У’иву, как я уже упоминал, – это группа из трех островов, из которых только два официально считались обитаемыми. Первый из них так и назывался, У’иву, главный остров с очертаниями хлебного батона, примерно двадцать миль в длину и десять в ширину, с единственным сплошным горным хребтом под названием Та’имана, который проходил вдоль по всему острову. На этом острове жил король, как и большая часть 35-тысячного населения страны. В шестидесяти милях к востоку от У’иву лежал второй остров, Ива’а’ака, примерно такой же формы и размера, чья северная сторона была совершенно неприступна благодаря каменным утесам; даже с воздуха я видел, как волны разбиваются о них в жирные белые гребешки, словно пригоршни перьев, подброшенных в воздух, а стаи ширококрылых птиц парят вокруг острых вершин из вулканического камня. Но остальное пространство Ива’а’аки состояло из низких зеленых холмов, и поэтому фермерское хозяйство страны в основном велось там: мы летели над акрами аккуратных ступенчатых полей, где почва была размечена едва заметными зелеными и золотистыми точками.

– Таро, – сказал Таллент, указывая на одно из них, а потом на другое: – Батат.

– Как их можно отсюда различить? – спросил я, не замечая никакой разницы между полями и растительностью на них.

Он пожал плечами.

– Можно, – сказал он, и мне почему-то стало стыдно за свой вопрос.

Мы пролетели над хижинами, простыми постройками, покрытыми, как мне было видно даже с воздуха, пальмовыми листьями, над несколькими деревянными домами, но большая часть фермеров на Ива’а’аке работала сезонно, и постоянного населения на острове почти не было. Только надзиратели за плантациями – ибо все эти хозяйства принадлежали королю и их урожай отдавали правительству, которое затем распределяло его среди граждан У’иву, – жили здесь круглый год, объяснил мне Таллент; сборщики, плодоводы, садовники приезжали на Ива’а’аку сменами на три месяца, а потом на лодках возвращались домой к своим семьям на главном острове. Самолет снизился, и, снова поглядев вниз, я увидел смутную темно-коричневую линию, пересекающую одно из полей.

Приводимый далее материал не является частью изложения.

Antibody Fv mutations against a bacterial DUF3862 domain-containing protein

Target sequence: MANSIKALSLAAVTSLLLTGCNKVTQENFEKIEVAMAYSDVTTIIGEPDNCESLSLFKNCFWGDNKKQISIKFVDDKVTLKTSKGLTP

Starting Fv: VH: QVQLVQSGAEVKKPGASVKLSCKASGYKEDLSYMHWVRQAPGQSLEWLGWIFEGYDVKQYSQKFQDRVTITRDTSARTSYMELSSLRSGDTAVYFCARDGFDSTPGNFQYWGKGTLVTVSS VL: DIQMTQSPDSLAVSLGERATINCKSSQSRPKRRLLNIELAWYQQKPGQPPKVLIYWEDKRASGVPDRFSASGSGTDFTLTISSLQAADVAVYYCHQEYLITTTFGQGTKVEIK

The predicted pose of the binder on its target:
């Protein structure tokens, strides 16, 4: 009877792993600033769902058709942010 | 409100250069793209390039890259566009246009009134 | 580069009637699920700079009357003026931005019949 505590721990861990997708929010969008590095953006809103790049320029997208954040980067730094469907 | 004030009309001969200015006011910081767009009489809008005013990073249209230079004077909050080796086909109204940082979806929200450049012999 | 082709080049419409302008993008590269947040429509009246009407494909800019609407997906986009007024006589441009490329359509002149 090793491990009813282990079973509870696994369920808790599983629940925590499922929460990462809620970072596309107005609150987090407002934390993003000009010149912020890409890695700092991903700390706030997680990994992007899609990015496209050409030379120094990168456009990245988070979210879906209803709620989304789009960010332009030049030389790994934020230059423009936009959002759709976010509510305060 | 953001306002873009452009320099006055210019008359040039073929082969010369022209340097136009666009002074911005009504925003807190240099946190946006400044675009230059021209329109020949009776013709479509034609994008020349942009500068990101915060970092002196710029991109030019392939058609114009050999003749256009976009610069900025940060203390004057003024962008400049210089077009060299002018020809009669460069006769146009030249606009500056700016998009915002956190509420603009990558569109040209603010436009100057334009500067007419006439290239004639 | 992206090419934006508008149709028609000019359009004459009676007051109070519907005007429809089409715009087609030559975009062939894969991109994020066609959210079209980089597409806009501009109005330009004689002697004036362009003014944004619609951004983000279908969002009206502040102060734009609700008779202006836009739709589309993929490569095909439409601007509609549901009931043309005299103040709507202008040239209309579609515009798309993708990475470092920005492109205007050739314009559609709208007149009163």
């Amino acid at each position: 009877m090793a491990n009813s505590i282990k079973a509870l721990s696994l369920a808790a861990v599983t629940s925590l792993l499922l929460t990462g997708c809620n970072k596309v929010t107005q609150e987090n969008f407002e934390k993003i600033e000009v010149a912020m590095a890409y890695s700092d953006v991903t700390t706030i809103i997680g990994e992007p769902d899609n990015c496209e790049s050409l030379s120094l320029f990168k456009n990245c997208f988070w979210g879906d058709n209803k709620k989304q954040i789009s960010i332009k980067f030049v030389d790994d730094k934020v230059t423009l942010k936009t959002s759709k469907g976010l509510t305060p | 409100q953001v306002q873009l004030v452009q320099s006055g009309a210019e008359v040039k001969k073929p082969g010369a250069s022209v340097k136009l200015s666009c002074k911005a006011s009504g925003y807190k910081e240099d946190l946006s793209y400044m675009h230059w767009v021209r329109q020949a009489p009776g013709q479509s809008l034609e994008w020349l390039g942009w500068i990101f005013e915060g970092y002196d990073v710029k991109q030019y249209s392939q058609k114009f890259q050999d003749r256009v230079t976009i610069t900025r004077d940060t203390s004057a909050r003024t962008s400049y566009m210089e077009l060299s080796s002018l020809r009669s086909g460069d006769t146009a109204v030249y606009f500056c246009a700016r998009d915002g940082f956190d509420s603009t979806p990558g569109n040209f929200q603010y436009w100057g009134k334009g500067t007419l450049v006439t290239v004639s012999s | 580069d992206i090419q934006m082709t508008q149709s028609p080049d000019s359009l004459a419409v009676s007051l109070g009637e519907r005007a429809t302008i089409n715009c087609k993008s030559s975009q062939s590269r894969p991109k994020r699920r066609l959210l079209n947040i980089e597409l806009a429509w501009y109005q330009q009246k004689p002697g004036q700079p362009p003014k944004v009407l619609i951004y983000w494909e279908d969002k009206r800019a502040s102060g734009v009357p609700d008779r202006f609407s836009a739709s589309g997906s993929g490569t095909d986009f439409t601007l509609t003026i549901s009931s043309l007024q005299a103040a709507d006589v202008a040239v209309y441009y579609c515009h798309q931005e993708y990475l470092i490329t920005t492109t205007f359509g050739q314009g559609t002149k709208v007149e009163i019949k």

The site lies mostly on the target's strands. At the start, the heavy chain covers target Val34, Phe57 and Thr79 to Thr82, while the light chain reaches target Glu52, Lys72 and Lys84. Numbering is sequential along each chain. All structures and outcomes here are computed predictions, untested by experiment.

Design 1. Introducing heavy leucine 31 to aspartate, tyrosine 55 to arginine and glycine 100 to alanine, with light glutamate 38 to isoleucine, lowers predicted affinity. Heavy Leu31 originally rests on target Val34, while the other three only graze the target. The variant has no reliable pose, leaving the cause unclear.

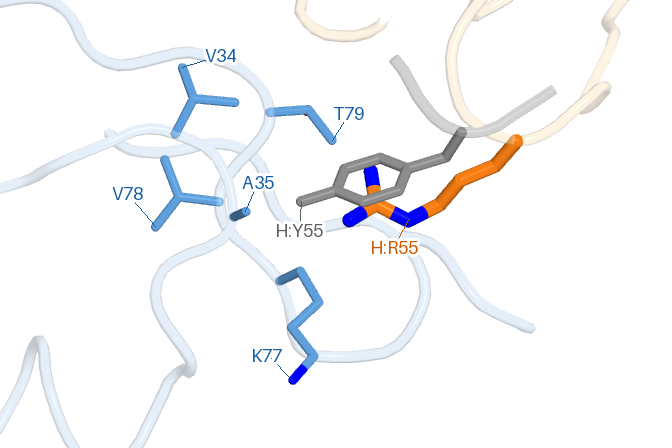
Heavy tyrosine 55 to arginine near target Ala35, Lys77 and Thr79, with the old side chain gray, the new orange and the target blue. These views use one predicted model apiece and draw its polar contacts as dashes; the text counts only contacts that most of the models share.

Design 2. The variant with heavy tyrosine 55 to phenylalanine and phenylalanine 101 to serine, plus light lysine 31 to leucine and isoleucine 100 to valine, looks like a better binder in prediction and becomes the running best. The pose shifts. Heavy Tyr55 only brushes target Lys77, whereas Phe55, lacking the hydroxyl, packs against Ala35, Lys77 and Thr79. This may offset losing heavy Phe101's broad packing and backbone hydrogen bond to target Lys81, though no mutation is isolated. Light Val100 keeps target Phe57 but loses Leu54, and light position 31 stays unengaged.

– Вепри, – сказал Таллент, и я повернулся в сиденье, чтобы разглядеть их из иллюминатора. Это были знаменитые у’ивуанские боровы, и даже с такого расстояния можно было убедиться, что они чудовищно огромны. В стае их было, должно быть, около сотни, и я видел, как вокруг них распыляется грязь, эхо той воды, что разбивается об утесы острова.